- [YOUR TASK]
Pick out every line in the data below that holds "reference".

===============

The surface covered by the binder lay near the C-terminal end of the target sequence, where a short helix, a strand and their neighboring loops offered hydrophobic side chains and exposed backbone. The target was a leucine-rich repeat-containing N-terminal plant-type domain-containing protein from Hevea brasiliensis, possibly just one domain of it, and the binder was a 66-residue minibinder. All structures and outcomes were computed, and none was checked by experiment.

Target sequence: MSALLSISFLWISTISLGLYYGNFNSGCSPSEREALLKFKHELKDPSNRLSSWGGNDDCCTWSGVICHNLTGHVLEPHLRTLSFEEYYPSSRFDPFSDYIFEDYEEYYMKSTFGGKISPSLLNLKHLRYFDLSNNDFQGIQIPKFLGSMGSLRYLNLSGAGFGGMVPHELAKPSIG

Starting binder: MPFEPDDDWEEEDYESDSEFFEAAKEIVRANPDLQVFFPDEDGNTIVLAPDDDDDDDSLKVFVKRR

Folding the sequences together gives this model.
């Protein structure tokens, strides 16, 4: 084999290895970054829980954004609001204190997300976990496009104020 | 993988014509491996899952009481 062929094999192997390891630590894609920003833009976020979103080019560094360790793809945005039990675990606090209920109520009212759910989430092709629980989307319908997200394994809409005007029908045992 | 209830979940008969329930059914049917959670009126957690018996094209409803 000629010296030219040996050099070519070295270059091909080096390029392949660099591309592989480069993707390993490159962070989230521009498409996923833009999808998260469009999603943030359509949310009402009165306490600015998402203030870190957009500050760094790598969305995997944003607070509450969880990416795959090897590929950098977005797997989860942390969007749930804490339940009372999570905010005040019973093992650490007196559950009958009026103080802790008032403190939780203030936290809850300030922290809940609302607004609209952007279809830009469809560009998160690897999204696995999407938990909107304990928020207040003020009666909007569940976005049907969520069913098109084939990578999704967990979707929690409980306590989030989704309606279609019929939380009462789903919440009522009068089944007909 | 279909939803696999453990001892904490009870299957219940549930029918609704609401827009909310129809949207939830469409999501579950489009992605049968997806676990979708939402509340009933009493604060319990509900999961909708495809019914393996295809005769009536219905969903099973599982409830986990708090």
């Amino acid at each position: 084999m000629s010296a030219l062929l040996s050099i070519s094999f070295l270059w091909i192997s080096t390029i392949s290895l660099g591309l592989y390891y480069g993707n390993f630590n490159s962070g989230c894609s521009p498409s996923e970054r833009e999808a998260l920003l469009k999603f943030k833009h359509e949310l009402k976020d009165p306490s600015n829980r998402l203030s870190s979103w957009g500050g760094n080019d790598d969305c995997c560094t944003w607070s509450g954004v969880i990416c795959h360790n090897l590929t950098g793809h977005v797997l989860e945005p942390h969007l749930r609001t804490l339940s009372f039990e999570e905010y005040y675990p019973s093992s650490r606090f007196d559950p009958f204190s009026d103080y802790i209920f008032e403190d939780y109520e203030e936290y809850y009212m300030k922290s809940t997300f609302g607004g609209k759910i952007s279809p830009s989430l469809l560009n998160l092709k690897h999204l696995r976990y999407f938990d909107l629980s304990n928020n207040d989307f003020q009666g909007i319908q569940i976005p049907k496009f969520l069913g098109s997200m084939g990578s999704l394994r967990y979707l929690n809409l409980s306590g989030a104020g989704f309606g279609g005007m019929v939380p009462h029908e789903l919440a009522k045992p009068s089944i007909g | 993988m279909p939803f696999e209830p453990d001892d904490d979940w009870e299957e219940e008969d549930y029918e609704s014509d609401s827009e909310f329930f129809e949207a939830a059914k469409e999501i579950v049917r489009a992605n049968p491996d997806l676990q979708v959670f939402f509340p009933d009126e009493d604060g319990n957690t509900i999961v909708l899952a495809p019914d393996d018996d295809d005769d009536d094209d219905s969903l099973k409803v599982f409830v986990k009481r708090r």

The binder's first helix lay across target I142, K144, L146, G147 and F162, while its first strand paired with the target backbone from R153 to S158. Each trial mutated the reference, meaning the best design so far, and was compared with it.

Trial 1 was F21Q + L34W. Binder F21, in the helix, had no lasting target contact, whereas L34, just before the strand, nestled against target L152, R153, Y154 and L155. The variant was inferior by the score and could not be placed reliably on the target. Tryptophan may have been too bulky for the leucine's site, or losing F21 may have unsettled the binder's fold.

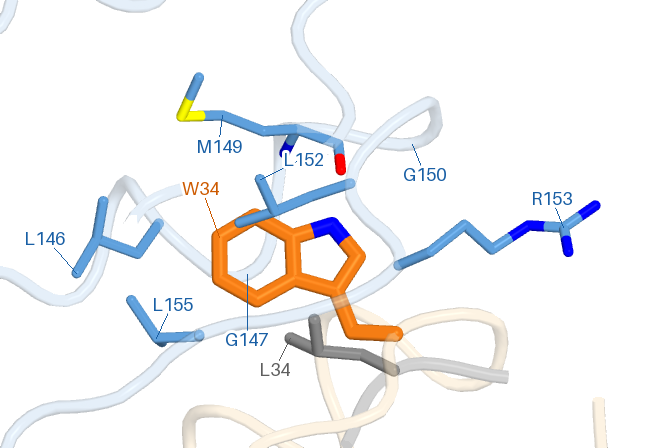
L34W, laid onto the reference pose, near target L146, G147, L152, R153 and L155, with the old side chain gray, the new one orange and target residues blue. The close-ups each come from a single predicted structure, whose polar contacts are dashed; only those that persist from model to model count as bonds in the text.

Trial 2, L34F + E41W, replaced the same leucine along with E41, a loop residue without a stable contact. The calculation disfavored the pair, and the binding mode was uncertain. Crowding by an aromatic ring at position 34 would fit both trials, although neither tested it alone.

===============

- [SOLUTION FOR THIS TASK]
The binder's first helix lay across target I142, K144, L146, G147 and F162, while its first strand paired with the target backbone from R153 to S158. Each trial mutated the reference, meaning the best design so far, and was compared with it.
L34W, laid onto the reference pose, near target L146, G147, L152, R153 and L155, with the old side chain gray, the new one orange and target residues blue. The close-ups each come from a single predicted structure, whose polar contacts are dashed; only those that persist from model to model count as bonds in the text.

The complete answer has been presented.